_Task to complete_. Skip the pictures and write out, word for word, the lines below from the one with "User: Another round" through the one with "User: K23 skims", inclusive.

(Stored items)
►
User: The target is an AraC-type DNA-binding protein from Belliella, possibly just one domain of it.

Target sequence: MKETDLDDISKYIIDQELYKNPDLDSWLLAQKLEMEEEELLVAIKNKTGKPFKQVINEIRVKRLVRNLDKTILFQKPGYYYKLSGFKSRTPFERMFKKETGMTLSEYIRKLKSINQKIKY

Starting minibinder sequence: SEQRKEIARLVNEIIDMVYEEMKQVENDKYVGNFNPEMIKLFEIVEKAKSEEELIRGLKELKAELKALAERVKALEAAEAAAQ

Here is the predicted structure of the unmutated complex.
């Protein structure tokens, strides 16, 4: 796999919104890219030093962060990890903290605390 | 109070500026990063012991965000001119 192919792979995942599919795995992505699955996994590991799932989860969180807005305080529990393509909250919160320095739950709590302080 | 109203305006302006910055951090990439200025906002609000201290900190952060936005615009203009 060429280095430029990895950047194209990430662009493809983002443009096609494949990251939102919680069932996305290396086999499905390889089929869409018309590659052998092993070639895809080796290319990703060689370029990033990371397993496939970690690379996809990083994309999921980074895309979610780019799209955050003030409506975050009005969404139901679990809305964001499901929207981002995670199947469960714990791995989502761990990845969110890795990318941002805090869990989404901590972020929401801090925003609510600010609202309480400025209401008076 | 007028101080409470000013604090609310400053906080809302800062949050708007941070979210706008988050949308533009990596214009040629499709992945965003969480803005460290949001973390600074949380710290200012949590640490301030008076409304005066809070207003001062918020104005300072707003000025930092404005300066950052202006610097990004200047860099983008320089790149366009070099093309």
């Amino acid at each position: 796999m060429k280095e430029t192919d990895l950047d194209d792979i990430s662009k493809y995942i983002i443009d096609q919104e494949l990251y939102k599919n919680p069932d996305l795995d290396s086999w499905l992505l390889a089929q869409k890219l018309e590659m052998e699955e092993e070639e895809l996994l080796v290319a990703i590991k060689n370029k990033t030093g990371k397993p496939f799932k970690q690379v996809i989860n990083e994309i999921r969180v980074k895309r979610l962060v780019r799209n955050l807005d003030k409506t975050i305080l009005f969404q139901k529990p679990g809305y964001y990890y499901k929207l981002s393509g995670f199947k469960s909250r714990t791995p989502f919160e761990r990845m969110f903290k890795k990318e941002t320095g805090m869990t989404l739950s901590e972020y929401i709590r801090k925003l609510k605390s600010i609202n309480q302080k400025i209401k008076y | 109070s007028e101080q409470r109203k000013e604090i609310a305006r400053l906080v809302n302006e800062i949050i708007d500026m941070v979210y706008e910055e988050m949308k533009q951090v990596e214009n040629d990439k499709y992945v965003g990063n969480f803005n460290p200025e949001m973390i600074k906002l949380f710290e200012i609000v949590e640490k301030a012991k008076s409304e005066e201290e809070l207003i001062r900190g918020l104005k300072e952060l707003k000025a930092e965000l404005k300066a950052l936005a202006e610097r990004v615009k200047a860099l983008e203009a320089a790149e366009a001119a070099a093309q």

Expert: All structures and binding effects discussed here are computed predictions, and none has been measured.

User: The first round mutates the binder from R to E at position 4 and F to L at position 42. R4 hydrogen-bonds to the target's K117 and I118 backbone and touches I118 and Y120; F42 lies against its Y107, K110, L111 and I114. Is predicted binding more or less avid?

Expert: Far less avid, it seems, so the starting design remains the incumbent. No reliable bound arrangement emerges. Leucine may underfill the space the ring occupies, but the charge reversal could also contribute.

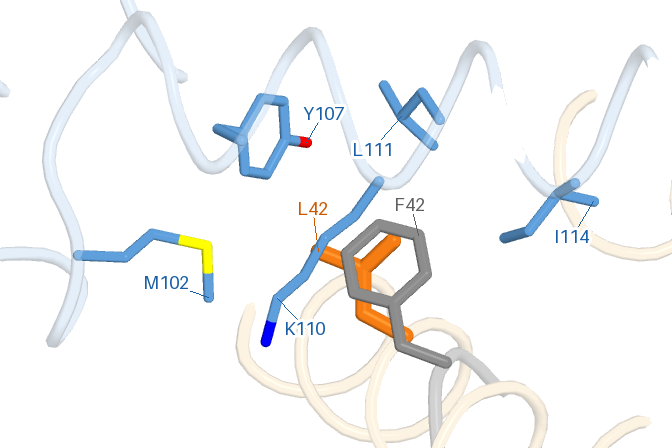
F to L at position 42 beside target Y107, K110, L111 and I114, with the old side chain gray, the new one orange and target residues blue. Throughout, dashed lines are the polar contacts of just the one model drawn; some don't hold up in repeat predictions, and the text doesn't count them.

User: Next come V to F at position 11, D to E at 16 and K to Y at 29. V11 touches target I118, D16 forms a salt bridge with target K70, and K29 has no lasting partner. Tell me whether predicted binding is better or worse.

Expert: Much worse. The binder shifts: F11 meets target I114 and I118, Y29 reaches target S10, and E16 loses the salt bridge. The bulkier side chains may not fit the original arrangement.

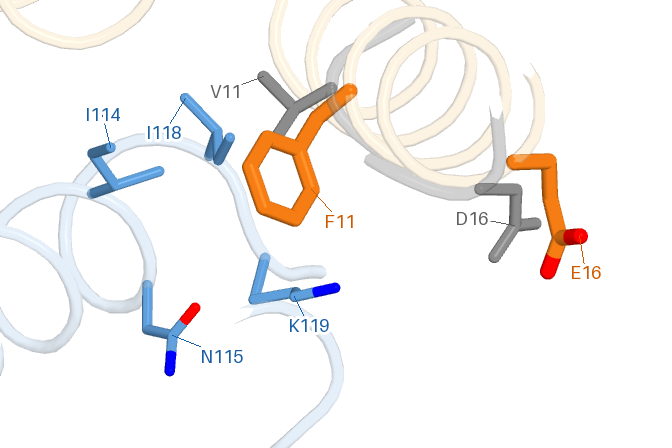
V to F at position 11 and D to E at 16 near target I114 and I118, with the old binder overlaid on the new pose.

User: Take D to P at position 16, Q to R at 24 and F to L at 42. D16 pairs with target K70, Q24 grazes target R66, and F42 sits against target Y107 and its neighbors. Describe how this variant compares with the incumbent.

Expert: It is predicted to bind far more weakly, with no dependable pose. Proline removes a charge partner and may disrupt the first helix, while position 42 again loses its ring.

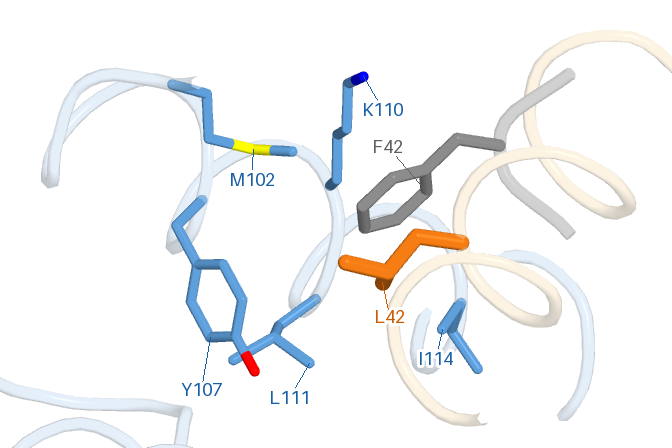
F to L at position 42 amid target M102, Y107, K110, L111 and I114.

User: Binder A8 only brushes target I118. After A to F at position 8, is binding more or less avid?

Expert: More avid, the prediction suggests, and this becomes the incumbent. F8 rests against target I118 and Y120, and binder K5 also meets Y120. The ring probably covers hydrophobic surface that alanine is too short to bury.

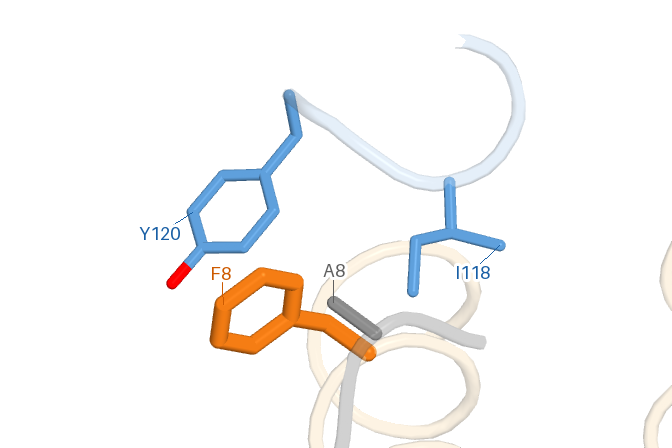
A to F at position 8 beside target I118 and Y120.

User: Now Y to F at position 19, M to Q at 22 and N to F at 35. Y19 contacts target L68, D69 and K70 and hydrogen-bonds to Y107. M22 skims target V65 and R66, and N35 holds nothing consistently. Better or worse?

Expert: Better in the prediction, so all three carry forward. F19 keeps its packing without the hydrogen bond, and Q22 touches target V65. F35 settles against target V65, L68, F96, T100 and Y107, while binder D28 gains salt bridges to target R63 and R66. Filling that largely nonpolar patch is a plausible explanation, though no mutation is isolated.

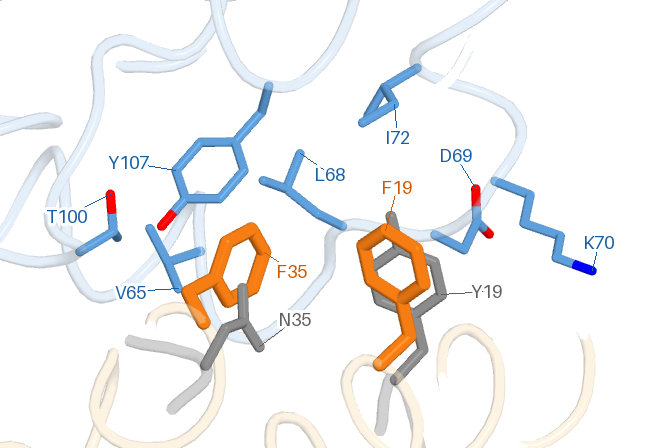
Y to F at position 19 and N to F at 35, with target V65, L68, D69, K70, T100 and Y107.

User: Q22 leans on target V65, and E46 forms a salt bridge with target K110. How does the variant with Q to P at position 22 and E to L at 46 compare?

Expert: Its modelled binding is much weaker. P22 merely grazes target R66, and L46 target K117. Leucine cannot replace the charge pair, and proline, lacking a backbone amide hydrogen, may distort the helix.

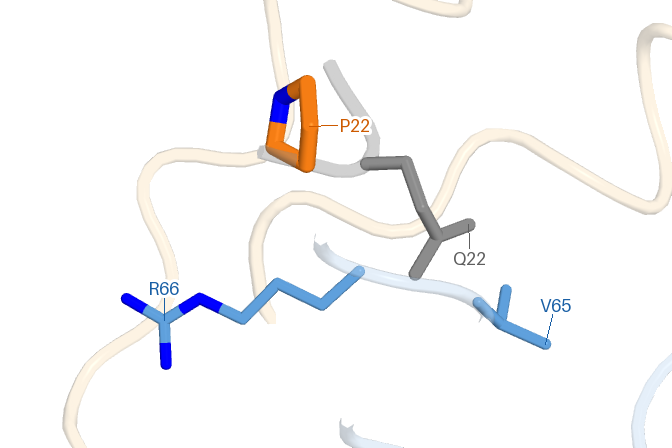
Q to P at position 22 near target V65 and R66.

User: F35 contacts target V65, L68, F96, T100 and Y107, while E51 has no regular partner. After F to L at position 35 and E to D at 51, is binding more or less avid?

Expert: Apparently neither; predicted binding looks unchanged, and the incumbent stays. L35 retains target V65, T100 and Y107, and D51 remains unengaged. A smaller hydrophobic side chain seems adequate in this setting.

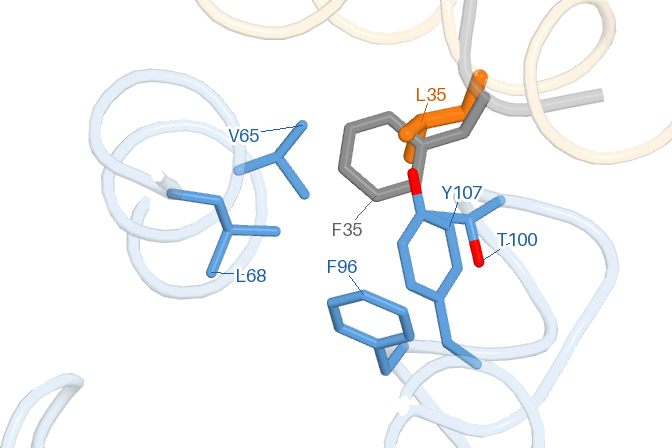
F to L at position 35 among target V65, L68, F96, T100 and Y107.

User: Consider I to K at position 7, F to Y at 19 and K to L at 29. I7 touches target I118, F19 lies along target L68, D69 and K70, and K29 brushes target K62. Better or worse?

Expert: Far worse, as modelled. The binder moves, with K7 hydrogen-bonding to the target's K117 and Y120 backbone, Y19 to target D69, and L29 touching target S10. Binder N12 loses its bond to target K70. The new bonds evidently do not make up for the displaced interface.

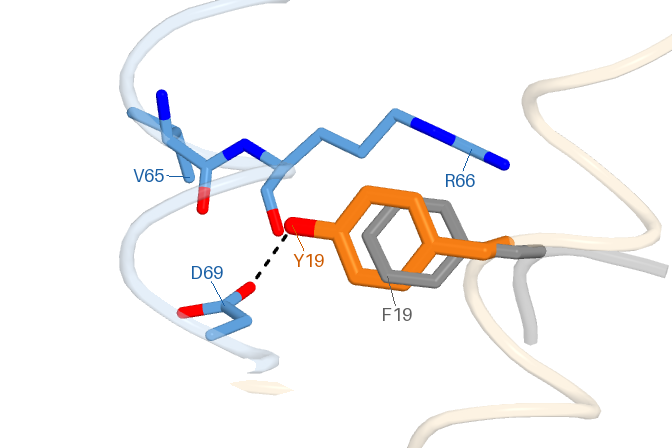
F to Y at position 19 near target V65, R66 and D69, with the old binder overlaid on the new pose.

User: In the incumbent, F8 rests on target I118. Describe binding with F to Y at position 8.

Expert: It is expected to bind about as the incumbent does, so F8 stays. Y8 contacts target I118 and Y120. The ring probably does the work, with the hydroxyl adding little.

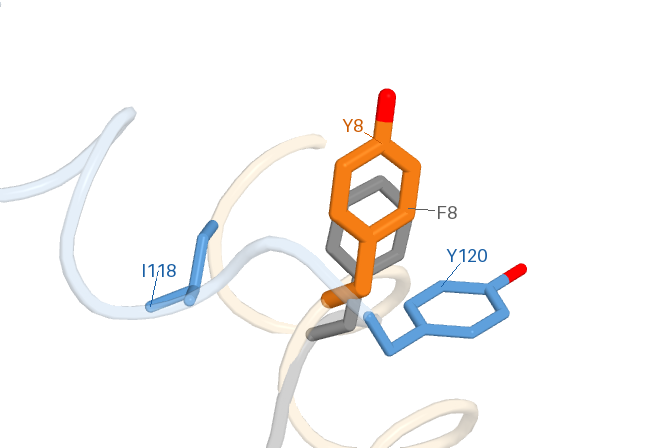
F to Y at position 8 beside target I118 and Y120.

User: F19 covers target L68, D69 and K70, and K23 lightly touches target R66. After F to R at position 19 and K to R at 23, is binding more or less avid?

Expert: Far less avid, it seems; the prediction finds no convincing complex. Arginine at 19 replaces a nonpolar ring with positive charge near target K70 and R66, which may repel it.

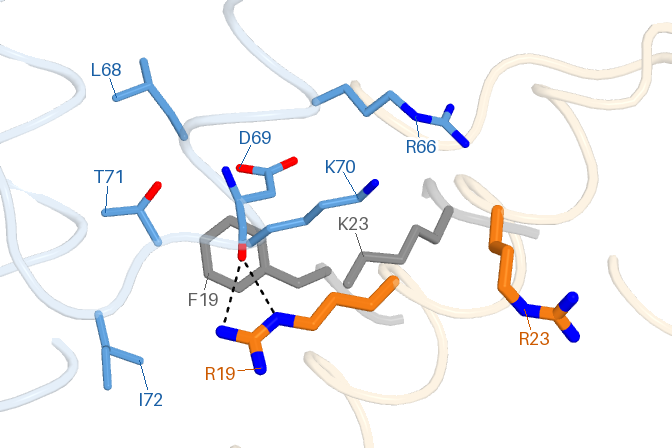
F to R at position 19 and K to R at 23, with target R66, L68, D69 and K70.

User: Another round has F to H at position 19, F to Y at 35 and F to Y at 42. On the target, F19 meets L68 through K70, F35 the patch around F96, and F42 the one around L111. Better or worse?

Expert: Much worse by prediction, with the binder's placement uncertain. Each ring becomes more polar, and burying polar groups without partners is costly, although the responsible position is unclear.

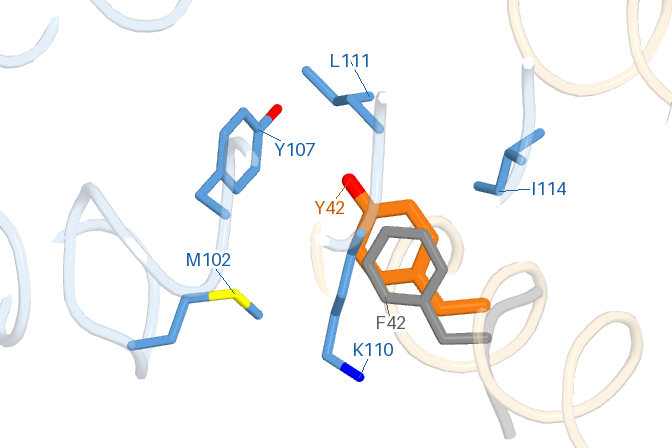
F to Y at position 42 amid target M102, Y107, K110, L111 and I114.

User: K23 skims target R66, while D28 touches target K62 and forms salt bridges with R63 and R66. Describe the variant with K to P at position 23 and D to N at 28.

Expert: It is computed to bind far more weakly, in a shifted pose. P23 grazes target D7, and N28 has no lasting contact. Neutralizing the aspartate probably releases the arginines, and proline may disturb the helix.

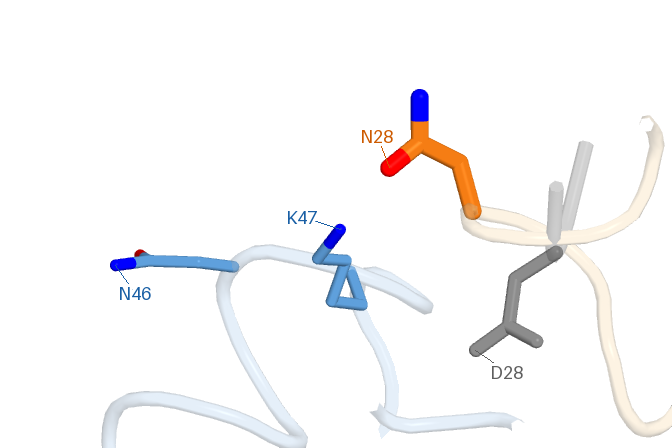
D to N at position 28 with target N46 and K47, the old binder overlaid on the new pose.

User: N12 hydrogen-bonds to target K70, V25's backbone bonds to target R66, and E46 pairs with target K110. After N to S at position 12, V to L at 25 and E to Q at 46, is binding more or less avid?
◄
_Response area_.
User: Another round has F to H at position 19, F to Y at 35 and F to Y at 42. On the target, F19 meets L68 through K70, F35 the patch around F96, and F42 the one around L111. Better or worse?

Expert: Much worse by prediction, with the binder's placement uncertain. Each ring becomes more polar, and burying polar groups without partners is costly, although the responsible position is unclear.

F to Y at position 42 amid target M102, Y107, K110, L111 and I114.

User: K23 skims target R66, while D28 touches target K62 and forms salt bridges with R63 and R66. Describe the variant with K to P at position 23 and D to N at 28.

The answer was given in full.